A pesar de estas similitudes, médicos y periodistas no han conseguido en todos estos años sortear el obstáculo que explica su vieja incordia: el lenguaje. Ni ellos nos entienden a nosotros, ni nosotros a ellos. Quizá sea un asunto de formación. Ellos se ajustan a protocolos y procedimientos rigurosos; nosotros desconfiamos de las reglas y solemos¡ eludir los principios rectores. Ellos suelen actuar con certezas medibles; nosotros nos guiamos por el olfato. Por eso, cuando un periodista entrevista a un médico, la mutua incomodidad no tarda en ponerse de manifiesto. Ellos abusan de términos enrevesados y estadísticas imposibles cuando nosotros solo requerimos de un titular, una promesa, una cita que lo sintetice todo.
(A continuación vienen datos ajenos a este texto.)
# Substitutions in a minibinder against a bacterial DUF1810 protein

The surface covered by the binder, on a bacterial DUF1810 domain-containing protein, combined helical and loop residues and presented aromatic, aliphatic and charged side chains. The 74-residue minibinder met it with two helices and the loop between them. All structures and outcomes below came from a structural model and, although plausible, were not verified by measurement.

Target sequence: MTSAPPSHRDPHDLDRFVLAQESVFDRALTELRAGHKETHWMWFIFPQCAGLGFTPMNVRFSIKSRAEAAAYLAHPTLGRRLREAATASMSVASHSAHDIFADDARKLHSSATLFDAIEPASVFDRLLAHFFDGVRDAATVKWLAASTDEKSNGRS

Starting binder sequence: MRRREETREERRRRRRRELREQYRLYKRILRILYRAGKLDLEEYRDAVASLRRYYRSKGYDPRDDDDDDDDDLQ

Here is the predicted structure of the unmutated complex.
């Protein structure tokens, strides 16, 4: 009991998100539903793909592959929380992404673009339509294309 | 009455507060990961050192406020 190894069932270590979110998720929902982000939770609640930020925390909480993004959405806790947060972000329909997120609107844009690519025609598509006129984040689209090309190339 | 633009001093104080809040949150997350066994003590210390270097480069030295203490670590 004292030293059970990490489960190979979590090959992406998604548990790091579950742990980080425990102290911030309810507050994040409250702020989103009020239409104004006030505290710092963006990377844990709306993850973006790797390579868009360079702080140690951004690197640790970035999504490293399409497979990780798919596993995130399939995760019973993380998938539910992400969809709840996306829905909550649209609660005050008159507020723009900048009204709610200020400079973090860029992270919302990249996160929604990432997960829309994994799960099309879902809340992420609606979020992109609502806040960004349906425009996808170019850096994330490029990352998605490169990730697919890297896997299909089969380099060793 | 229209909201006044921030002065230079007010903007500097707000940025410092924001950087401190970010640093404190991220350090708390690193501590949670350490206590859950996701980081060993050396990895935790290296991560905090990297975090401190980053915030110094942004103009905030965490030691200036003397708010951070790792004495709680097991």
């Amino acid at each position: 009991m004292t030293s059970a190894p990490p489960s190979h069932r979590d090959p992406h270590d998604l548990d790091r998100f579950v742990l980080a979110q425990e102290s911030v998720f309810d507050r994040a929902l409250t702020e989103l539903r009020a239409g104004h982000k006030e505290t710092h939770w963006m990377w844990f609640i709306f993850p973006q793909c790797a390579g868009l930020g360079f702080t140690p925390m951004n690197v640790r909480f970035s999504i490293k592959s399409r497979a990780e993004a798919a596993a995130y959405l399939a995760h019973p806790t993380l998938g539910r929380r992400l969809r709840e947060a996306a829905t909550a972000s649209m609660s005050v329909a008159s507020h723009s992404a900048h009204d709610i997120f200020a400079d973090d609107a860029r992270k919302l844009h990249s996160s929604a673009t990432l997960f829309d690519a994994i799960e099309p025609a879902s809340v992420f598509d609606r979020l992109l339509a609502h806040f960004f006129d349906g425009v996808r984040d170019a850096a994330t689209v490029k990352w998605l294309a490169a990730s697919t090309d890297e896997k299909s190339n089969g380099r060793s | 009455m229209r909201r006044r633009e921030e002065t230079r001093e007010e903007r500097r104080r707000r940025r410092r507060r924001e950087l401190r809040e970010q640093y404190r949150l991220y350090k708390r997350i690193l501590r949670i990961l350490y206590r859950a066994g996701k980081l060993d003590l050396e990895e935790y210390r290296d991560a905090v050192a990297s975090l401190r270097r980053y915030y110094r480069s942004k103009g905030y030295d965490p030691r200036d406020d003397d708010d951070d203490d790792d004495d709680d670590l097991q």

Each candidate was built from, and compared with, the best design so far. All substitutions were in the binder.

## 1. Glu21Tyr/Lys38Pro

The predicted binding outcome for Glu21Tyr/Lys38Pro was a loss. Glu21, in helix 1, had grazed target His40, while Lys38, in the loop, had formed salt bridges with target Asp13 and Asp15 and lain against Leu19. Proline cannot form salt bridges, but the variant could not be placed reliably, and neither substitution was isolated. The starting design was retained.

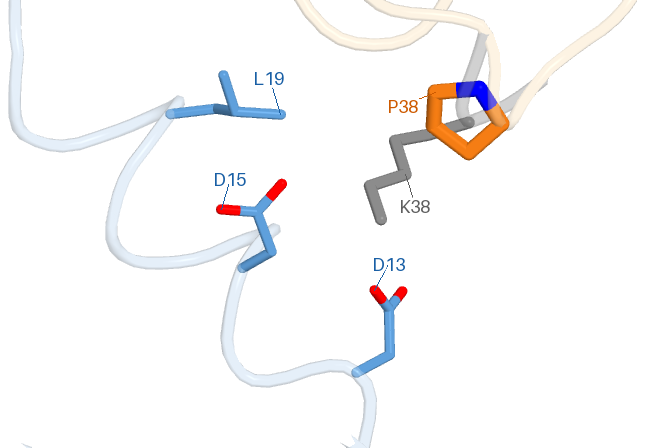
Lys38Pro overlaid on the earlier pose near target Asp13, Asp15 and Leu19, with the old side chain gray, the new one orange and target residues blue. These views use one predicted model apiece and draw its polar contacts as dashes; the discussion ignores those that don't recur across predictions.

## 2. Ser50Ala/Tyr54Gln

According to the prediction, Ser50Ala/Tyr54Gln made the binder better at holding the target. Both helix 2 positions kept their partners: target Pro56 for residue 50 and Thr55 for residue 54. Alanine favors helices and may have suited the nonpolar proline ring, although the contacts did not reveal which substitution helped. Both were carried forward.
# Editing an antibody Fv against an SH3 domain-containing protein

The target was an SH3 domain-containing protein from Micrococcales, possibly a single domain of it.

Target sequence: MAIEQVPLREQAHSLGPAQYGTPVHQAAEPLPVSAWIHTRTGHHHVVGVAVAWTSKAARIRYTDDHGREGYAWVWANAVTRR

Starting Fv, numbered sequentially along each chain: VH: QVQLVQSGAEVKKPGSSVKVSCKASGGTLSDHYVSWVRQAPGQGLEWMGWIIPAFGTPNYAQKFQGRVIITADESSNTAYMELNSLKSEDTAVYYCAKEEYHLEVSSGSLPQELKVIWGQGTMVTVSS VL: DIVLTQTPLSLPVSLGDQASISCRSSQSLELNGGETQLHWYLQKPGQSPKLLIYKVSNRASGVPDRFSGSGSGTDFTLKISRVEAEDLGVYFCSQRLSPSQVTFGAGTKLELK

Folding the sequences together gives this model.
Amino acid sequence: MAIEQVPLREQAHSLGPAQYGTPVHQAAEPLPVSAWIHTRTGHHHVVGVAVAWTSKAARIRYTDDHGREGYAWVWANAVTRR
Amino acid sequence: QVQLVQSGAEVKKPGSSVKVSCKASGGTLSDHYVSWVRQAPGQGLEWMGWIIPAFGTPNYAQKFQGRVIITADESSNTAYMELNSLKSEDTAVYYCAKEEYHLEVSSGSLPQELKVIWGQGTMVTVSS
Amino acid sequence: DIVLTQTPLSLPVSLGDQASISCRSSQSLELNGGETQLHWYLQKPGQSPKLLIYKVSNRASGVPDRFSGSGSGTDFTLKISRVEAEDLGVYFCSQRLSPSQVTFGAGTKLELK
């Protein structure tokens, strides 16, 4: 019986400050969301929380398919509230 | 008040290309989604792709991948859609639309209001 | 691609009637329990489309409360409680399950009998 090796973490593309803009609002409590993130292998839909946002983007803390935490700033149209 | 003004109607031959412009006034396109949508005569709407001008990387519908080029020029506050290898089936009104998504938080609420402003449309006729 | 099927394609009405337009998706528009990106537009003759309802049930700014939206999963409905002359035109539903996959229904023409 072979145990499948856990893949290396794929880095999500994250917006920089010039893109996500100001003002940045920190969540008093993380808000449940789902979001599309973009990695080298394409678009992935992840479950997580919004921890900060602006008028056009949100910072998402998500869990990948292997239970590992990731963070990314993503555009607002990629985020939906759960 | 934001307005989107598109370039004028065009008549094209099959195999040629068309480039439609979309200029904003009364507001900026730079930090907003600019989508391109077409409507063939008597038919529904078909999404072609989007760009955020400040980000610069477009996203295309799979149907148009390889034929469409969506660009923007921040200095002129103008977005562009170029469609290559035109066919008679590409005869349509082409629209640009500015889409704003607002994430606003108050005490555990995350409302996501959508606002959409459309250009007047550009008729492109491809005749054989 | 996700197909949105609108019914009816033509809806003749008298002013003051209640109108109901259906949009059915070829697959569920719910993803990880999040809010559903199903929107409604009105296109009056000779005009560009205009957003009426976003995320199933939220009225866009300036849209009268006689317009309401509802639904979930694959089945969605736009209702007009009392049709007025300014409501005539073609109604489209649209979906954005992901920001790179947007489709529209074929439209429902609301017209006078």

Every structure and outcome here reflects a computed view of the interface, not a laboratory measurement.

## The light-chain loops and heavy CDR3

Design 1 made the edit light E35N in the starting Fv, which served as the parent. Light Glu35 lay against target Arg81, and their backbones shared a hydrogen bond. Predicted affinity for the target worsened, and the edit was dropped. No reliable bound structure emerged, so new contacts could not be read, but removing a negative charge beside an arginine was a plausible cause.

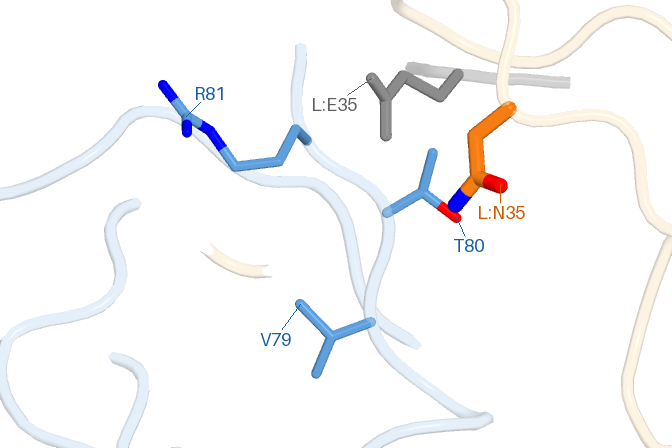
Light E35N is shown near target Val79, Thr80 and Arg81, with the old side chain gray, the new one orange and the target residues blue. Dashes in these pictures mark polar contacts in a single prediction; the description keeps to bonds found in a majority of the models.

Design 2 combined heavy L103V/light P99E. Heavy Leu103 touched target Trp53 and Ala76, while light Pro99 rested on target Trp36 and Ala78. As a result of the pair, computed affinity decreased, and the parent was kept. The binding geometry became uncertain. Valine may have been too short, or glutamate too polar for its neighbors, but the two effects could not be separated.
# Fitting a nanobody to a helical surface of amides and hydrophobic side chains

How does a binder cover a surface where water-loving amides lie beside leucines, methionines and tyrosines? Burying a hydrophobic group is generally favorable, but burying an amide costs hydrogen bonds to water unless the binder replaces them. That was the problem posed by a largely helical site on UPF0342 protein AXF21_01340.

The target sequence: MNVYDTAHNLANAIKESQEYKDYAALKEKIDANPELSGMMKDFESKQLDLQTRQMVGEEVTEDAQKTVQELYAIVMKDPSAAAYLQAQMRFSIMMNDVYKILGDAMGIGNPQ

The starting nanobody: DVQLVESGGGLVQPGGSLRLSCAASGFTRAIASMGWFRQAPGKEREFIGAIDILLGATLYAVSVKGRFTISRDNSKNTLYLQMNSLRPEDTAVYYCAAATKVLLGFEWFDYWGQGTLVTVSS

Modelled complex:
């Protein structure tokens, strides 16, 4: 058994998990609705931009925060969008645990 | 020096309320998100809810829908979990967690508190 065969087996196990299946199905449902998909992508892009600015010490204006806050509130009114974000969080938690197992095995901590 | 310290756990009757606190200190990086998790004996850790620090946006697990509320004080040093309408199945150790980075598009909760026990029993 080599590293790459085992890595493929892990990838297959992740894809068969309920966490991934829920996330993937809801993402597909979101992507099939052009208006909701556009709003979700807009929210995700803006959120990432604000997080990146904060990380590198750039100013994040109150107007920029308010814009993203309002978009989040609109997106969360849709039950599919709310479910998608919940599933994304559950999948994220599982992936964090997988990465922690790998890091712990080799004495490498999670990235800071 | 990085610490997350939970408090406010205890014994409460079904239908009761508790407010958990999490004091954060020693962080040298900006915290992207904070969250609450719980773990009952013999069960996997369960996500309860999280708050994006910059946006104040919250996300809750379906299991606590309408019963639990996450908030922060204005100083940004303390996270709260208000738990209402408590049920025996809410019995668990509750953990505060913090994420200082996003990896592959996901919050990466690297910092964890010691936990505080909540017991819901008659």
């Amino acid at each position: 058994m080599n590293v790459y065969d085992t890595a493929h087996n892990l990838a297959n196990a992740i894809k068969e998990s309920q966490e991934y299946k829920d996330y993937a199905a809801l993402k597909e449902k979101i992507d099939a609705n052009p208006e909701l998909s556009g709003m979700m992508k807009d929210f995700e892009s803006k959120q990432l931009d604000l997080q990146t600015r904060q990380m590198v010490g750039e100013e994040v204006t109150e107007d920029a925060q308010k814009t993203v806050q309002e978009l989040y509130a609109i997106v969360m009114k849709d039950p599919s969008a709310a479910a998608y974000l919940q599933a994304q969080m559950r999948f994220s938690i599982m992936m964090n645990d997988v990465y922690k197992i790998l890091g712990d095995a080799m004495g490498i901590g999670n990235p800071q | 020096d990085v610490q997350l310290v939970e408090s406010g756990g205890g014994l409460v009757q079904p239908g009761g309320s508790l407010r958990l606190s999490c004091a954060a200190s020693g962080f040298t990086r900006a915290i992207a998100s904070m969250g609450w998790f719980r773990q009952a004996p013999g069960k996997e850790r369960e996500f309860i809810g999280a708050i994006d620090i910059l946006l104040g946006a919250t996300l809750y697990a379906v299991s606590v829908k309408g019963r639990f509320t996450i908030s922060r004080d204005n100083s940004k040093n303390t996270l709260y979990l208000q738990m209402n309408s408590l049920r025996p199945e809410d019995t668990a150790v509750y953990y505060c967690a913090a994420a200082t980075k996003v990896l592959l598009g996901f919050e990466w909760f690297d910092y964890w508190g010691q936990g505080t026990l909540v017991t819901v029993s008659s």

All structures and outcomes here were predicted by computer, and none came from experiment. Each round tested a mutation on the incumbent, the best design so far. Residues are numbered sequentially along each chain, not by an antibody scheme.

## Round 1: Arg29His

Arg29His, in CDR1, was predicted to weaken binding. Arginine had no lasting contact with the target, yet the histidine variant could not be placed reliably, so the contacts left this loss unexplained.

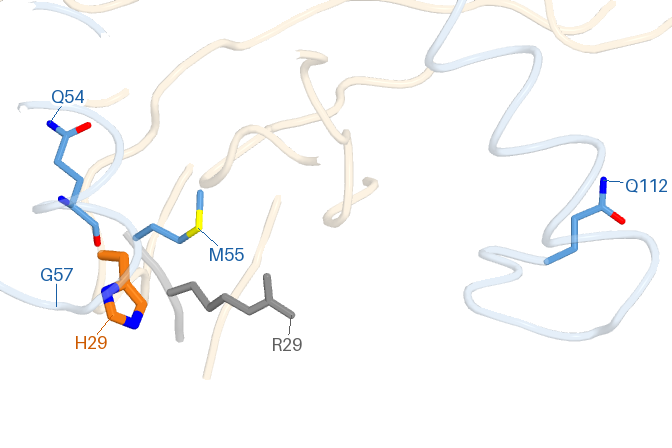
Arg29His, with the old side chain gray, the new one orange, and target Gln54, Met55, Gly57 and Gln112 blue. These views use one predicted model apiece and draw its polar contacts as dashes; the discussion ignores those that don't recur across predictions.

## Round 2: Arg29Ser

En las últimas semanas las asperezas entre ambos gremios se han incrementado como hacía tiempo no sucedía. Les hemos dicho “carniceros” y nos han calificado de “hienas”. Es justo señalar que, en los dos casos que han precipitado el conflicto (los de Milagros Rumiche y Shirley Meléndez), los periodistas cedieron al dramatismo de unas historias que parecían contarse solas, pero cuyos detalles médicos no fueron debidamente consignados. En el caso puntual de Meléndez, se habló temerariamente de “negligencia médica” cuando hasta hoy los investigadores no han dado su veredicto.

Aun cuando ha sido comprensible la ofuscación del sector médico, algunos de sus voceros han puesto las manos al fuego por colegas que están bajo el escrutinio de la ley, cayendo así en la irresponsabilidad de la que venían renegando.

Por otro lado, y sin justificar la ligereza periodística, habría que decir que el sistema médico nacional hace pasar por verosímil cualquier denuncia de mala praxis: ya sea por la precariedad de las instalaciones, por la comunicación muchas veces insensible del personal médico hacia los pacientes o por los antecedentes registrados (siendo el más fresco el de la amputación equivocada de una pierna del anciano Jorge Villanueva, perpetrada por médicos que ya fueron condenados).

Además de investigar más y comunicar mejor, algo debemos hacer periodistas y médicos para que los nombres que bautizan a los hospitales públicos dejen de relacionarse con prácticas inhumanas. Alberto Sabogal fue pionero de la cirugía de hígado; Guillermo Almenara fue un bacteriólogo condecorado; el abogado Edgardo Rebagliati creó desde cero el sistema de seguridad social, pero hoy son apenas sinónimo de descuido e inseguridad, cuando no de muerte.

Sé que la dupla periodistamédico puede funcionar porque lo constato a diario. Estoy casado con una doctora. Y aunque me cuesta comprender las conversaciones llenas de tecnicismos insufribles que mantiene con sus colegas –como ella seguramente padece las mías con mis amigos escritores–, juro que nos entendemos. Los prismas con que miramos alrededor son distintos, pero nuestro idioma sigue siendo el mismo.

Esta columna fue publicada el 27 de agosto del 2016 en la revista Somos.